Ни в сердце сына, ни в мире. Всюду видела она далёких и чужих людей. И нигде не видела людей, которым она была бы близка. Всё, что побуждало окружающих жить и хотеть жить, верить и хотеть верить, сражаться и стремиться к победе, — всё это с неё уже спало, как истлевшая одежда, как опадают с дерева прошлогодние листья. И, однако, стремления у неё оставались. Ей были неведомы те неврастенические состояния, когда энергия куда-то уходит, боязливо прячется. Энергией она была заряжена вся. Угнетённое состояние Аннеты происходило оттого, что ей не к чему было приложить свои силы. На что обратить эту жажду дела, жажду борьбы, жажду любви, жажду («Да, и она есть у меня!..») ненависти? Любить то, что любят все окружающие? Нет! Ненавидеть то, что ненавистно им? Никогда! Сражаться? Но за что?
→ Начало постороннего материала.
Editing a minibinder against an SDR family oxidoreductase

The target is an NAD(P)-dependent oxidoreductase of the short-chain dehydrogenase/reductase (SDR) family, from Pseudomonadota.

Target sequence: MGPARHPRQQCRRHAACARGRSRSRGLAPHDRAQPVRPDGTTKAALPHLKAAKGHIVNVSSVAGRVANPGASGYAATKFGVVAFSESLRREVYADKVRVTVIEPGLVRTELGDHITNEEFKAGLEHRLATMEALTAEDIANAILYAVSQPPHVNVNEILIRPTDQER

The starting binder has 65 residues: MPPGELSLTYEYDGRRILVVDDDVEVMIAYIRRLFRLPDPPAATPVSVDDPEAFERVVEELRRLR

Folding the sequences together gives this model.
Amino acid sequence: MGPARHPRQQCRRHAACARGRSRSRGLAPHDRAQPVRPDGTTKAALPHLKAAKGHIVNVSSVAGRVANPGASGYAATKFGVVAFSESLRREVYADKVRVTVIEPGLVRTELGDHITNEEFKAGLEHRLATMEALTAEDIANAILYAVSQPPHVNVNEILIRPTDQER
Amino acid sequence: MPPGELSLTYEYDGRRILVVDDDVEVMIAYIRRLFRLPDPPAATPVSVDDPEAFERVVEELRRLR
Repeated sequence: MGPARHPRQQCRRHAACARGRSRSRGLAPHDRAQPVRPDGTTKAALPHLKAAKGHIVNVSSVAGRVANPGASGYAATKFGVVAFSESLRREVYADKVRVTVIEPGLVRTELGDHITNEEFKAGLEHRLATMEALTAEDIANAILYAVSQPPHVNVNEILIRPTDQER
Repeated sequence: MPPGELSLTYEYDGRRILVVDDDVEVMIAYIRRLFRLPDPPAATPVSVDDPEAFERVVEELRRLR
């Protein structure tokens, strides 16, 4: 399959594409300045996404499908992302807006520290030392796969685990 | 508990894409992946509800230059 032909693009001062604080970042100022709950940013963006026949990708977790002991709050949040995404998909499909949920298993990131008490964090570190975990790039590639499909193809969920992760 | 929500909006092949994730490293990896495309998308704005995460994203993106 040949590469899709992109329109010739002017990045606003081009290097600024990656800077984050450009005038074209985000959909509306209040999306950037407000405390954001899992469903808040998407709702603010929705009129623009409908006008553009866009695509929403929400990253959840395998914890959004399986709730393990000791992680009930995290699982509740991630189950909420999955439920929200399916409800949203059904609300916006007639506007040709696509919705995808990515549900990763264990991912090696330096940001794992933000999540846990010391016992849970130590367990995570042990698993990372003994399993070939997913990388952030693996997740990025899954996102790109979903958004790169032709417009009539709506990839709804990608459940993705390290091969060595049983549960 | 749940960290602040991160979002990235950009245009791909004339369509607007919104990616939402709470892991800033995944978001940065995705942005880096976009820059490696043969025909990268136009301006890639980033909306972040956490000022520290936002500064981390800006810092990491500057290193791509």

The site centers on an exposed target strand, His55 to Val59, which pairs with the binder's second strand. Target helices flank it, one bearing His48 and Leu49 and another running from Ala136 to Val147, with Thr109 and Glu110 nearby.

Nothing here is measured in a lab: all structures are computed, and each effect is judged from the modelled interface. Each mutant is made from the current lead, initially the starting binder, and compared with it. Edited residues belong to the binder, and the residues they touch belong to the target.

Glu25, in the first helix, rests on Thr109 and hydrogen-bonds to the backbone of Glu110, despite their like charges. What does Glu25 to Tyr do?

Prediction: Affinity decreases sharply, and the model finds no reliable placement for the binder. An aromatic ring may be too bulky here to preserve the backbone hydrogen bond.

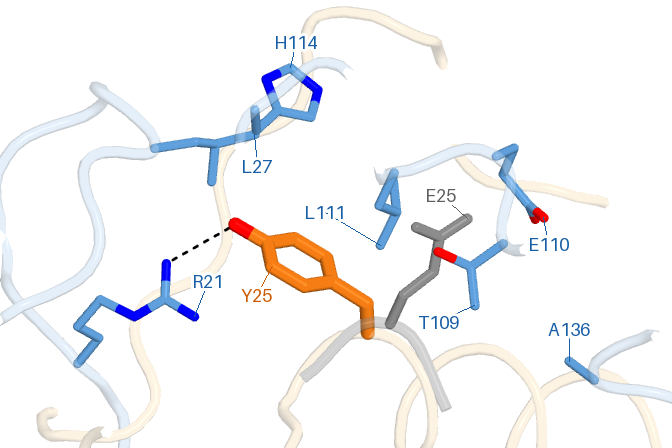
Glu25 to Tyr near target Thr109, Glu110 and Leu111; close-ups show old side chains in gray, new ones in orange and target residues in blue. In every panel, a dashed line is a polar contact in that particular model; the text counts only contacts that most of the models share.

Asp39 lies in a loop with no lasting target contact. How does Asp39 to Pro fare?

Совсем одна, посреди этой схватки, — к кому, к чему она пристанет?
Вот уже неделя, как Аннета опять начала работать в коллеже. В один октябрьский вечер, ненастный и холодный, она возвращалась домой, усталая, углубившись в свои мысли. Подходя к дому, она заметила какое-то непривычное оживление на улицах.
Недалеко от её дома был оборудован временный (ох, и злосчастное же это было время!) госпиталь. Верденская бойня извергала своих раненых. Тела мучеников уже некуда было сваливать. Впервые маленький забытый городок получал свою долю этого груза. И в первый же раз ему прислали немцев!
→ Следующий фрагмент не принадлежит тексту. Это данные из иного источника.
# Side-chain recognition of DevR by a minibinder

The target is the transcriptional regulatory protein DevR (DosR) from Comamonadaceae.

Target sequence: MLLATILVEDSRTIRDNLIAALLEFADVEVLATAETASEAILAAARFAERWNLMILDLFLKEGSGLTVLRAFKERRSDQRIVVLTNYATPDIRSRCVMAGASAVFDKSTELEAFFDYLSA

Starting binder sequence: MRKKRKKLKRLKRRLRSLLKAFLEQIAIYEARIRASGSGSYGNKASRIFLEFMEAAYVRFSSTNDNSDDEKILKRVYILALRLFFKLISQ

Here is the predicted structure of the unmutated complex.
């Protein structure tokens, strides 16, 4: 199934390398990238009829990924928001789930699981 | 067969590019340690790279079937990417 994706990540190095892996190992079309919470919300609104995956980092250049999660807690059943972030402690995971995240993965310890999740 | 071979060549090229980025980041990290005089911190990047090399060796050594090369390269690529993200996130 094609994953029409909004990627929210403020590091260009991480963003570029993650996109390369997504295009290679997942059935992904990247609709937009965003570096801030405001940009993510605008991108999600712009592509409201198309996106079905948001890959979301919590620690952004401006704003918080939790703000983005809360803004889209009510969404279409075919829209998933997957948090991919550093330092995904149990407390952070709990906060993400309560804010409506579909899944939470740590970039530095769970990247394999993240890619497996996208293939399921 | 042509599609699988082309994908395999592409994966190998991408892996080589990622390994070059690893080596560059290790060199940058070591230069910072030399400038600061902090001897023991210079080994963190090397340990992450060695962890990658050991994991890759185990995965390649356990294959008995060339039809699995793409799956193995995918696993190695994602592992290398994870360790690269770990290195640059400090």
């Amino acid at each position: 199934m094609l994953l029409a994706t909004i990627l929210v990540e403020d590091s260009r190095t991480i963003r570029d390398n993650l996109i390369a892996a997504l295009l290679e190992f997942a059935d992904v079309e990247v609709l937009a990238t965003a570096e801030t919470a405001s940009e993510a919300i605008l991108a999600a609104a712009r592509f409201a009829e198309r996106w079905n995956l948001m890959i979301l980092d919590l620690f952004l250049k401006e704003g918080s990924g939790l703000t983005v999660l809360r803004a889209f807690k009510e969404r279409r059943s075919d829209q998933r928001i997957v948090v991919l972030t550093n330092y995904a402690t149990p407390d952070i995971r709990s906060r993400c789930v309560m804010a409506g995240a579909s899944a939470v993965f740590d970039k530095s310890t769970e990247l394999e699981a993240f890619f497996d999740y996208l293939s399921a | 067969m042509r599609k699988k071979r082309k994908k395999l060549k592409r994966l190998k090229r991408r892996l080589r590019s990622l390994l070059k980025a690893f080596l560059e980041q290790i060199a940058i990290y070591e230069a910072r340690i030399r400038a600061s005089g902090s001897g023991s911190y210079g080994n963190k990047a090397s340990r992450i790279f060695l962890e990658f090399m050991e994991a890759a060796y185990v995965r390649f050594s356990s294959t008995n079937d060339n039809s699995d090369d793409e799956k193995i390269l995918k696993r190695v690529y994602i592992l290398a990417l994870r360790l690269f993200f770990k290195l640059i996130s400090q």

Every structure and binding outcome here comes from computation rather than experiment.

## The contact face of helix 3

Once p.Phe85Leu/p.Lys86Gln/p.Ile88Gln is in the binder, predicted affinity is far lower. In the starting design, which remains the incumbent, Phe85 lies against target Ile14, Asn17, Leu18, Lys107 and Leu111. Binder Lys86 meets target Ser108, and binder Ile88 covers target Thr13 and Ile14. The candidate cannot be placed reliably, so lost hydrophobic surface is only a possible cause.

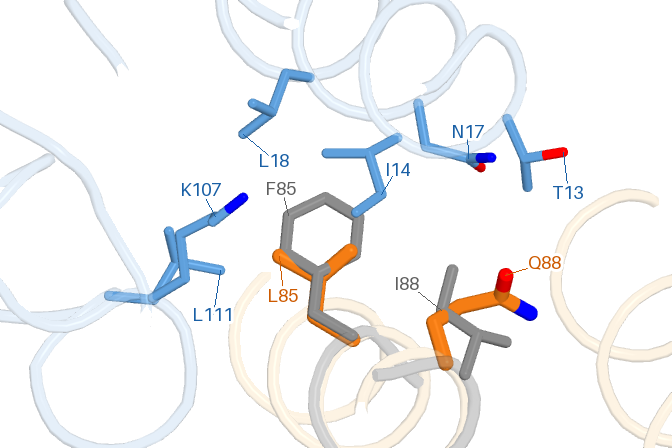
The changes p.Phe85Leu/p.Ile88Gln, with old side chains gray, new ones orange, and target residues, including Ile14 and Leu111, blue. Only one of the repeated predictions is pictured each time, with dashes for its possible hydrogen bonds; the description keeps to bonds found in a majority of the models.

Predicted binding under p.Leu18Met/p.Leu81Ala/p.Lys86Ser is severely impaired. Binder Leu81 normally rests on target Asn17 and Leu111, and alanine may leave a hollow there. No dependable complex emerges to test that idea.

В городе до войны не было порядочной больницы даже для старых инвалидов труда или безделья (в конечном счёте все они идут в одну и ту же кучу хлама!). Их запихивали в тесные, душные, полусгнившие здания, где столетиями наслаивались грязь и зараза. Ни больные, ни врачи этим не смущались. Дело привычное… Но вот с началом «прогресса» (то есть войны) в воздухе стали носиться новые идеи (или, вернее, слова): гигиена, антисептика… Решили, плодя смерть, всё же поставить её в гигиенические условия. В новом госпитале — бывшем пансионе — навели лоск на грязь, к запаху плесени прибавили запах фенола, классные комнаты оборудовали по рецепту Амбруаза Парэ и снабдили новое учреждение ванной — большая редкость!..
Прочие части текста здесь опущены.